▶ Goal of the exercise: From the entries that follow, reproduce exactly and only the lines from the line with "A model of the" to the line with "16, 4: 799952960061909010939302973008609904915060889940430098", endpoints included.
### Material to process ###
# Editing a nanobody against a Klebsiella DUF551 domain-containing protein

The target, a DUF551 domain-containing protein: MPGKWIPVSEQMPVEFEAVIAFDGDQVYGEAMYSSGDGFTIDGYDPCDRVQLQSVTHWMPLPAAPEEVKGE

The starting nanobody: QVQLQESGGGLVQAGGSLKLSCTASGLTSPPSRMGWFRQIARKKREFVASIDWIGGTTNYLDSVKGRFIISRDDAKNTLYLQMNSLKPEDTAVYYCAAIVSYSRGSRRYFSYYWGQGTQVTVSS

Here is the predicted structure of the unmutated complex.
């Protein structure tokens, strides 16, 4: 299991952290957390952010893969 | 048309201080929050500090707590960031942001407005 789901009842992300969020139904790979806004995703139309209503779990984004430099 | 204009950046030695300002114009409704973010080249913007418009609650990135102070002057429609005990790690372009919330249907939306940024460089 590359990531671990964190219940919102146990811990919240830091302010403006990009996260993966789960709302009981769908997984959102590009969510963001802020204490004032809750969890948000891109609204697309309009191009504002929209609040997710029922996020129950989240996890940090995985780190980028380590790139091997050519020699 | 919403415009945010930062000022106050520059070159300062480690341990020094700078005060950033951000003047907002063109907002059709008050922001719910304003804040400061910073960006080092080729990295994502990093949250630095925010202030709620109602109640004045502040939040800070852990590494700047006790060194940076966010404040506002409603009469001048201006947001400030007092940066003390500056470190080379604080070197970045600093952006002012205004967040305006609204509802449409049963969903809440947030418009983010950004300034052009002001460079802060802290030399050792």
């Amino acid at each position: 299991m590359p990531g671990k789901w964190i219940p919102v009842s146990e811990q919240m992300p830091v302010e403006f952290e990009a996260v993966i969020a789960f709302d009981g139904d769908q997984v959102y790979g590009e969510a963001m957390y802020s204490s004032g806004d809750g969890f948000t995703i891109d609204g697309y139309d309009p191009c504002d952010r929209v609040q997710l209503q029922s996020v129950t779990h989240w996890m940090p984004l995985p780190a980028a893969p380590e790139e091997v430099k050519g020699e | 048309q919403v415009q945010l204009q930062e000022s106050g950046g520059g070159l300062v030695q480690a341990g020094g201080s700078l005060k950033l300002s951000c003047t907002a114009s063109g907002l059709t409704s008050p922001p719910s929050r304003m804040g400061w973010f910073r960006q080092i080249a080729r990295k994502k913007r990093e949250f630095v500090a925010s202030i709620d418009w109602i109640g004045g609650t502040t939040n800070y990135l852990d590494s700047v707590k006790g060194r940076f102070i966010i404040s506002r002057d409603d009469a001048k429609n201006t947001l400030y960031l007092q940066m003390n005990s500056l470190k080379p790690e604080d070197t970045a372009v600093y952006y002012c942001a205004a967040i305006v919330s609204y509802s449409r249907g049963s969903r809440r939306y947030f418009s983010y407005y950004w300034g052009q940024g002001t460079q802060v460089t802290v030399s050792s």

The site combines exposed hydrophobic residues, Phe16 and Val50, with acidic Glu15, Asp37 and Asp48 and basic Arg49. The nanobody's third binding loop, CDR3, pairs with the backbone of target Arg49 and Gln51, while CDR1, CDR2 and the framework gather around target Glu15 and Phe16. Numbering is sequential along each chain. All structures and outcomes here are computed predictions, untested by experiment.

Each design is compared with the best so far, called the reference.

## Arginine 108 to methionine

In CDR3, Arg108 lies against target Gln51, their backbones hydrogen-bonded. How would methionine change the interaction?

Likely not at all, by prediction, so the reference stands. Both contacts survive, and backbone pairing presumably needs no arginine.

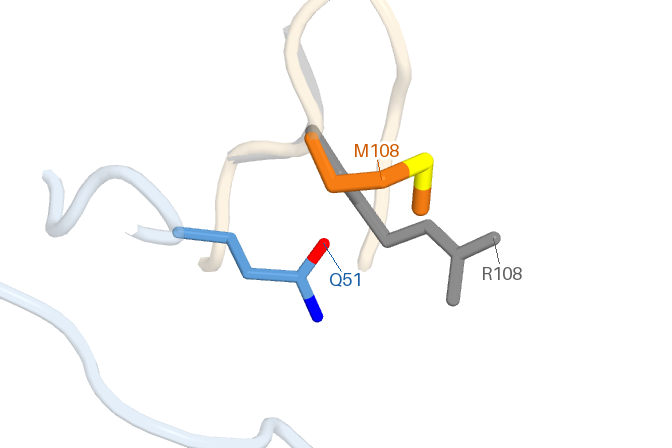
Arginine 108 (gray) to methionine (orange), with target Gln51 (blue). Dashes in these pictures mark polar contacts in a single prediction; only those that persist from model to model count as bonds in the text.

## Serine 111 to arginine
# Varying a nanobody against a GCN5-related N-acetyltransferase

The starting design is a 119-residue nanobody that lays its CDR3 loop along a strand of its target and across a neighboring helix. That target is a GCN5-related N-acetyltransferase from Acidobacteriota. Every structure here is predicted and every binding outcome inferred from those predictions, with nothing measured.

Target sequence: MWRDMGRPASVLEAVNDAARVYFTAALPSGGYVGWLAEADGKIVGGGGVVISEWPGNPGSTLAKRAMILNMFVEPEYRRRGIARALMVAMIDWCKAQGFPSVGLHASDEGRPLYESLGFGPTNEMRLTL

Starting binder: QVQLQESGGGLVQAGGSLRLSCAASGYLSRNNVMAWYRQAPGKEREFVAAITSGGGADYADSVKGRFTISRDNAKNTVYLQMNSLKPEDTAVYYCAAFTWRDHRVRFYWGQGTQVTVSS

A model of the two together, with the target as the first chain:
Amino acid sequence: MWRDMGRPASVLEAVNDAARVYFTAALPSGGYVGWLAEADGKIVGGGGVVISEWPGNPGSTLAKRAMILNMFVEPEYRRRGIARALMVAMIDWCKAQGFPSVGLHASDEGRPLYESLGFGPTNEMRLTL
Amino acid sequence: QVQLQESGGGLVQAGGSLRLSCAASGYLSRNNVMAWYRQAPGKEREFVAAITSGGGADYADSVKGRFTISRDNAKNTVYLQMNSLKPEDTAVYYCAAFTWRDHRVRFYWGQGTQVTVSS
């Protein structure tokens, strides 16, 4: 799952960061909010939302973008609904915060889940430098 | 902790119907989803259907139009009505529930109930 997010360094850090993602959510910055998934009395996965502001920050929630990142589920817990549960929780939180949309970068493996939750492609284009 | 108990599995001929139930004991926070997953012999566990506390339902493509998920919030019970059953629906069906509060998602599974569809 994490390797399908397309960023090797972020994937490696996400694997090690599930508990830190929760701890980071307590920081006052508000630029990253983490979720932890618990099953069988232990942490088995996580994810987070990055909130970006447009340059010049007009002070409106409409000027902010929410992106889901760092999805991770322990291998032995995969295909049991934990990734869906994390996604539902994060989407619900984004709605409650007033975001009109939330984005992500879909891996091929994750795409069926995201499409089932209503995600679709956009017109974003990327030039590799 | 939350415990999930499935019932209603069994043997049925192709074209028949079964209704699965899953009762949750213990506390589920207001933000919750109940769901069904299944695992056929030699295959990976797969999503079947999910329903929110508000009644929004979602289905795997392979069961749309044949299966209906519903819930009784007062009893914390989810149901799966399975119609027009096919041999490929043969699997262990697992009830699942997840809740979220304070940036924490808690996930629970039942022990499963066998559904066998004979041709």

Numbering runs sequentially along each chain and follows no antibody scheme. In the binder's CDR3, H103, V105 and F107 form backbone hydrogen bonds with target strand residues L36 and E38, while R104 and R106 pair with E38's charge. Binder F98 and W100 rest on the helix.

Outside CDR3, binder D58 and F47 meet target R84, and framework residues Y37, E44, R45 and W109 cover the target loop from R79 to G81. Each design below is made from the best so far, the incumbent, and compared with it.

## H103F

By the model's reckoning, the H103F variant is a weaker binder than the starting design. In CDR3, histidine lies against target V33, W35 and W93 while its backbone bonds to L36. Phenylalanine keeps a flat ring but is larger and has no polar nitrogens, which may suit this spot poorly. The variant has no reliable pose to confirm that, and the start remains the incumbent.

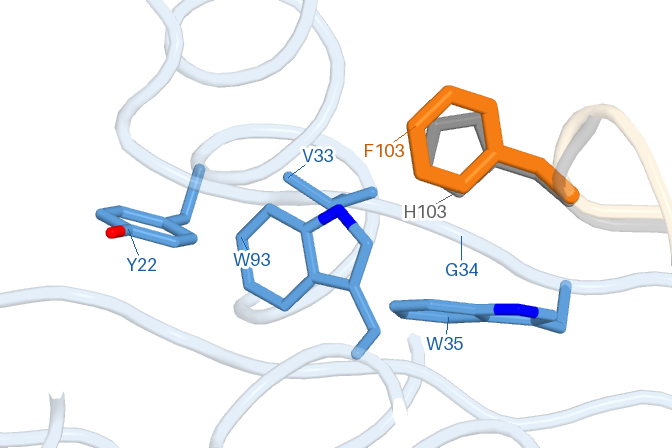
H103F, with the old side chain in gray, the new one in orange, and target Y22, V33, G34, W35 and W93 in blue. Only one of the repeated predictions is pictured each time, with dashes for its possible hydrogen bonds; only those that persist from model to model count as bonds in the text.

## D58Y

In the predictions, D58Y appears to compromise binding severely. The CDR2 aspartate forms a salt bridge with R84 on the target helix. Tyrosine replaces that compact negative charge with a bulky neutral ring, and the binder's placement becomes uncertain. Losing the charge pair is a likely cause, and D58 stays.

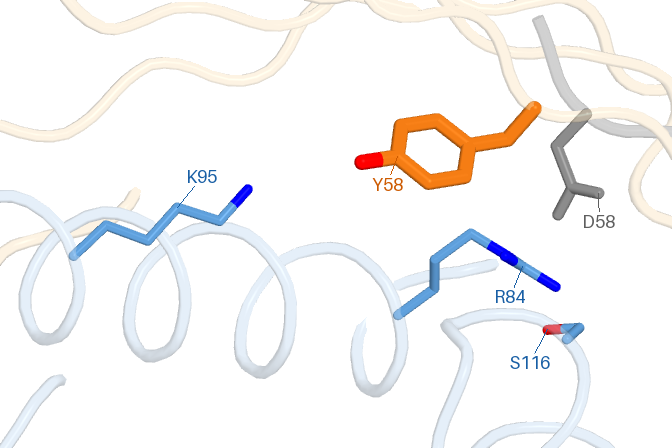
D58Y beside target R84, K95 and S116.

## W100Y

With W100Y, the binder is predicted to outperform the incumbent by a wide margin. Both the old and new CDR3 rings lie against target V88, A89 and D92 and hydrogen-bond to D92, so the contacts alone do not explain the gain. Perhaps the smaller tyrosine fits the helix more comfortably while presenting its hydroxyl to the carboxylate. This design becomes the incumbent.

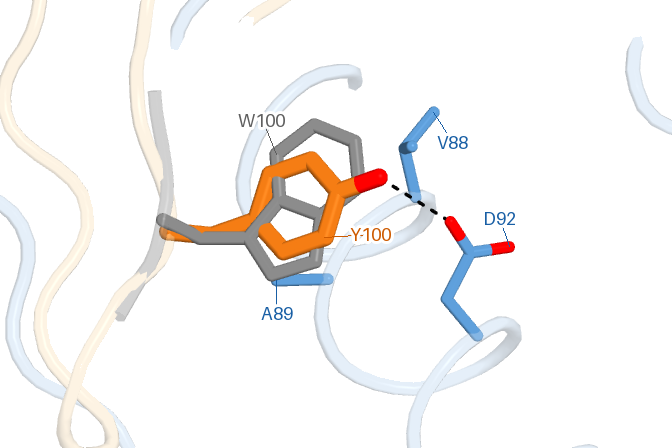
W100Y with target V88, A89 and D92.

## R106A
###
▶ Solution for this task:
A model of the two together, with the target as the first chain:
Amino acid sequence: MWRDMGRPASVLEAVNDAARVYFTAALPSGGYVGWLAEADGKIVGGGGVVISEWPGNPGSTLAKRAMILNMFVEPEYRRRGIARALMVAMIDWCKAQGFPSVGLHASDEGRPLYESLGFGPTNEMRLTL
Amino acid sequence: QVQLQESGGGLVQAGGSLRLSCAASGYLSRNNVMAWYRQAPGKEREFVAAITSGGGADYADSVKGRFTISRDNAKNTVYLQMNSLKPEDTAVYYCAAFTWRDHRVRFYWGQGTQVTVSS
């Protein structure tokens, strides 16, 4: 799952960061909010939302973008609904915060889940430098 | 902790119907989803259907139009009505529930109930 997010360094850090993602959510910055998934009395996965502001920050929630990142589920817990549960929780939180949309970068493996939750492609284009 | 108990599995001929139930004991926070997953012999566990506390339902493509998920919030019970059953629906069906509060998602599974569809 994490390797399908397309960023090797972020994937490696996400694997090690599930508990830190929760701890980071307590920081006052508000630029990253983490979720932890618990099953069988232990942490088995996580994810987070990055909130970006447009340059010049007009002070409106409409000027902010929410992106889901760092999805991770322990291998032995995969295909049991934990990734869906994390996604539902994060989407619900984004709605409650007033975001009109939330984005992500879909891996091929994750795409069926995201499409089932209503995600679709956009017109974003990327030039590799 | 939350415990999930499935019932209603069994043997049925192709074209028949079964209704699965899953009762949750213990506390589920207001933000919750109940769901069904299944695992056929030699295959990976797969999503079947999910329903929110508000009644929004979602289905795997392979069961749309044949299966209906519903819930009784007062009893914390989810149901799966399975119609027009096919041999490929043969699997262990697992009830699942997840809740979220304070940036924490808690996930629970039942022990499963066998559904066998004979041709």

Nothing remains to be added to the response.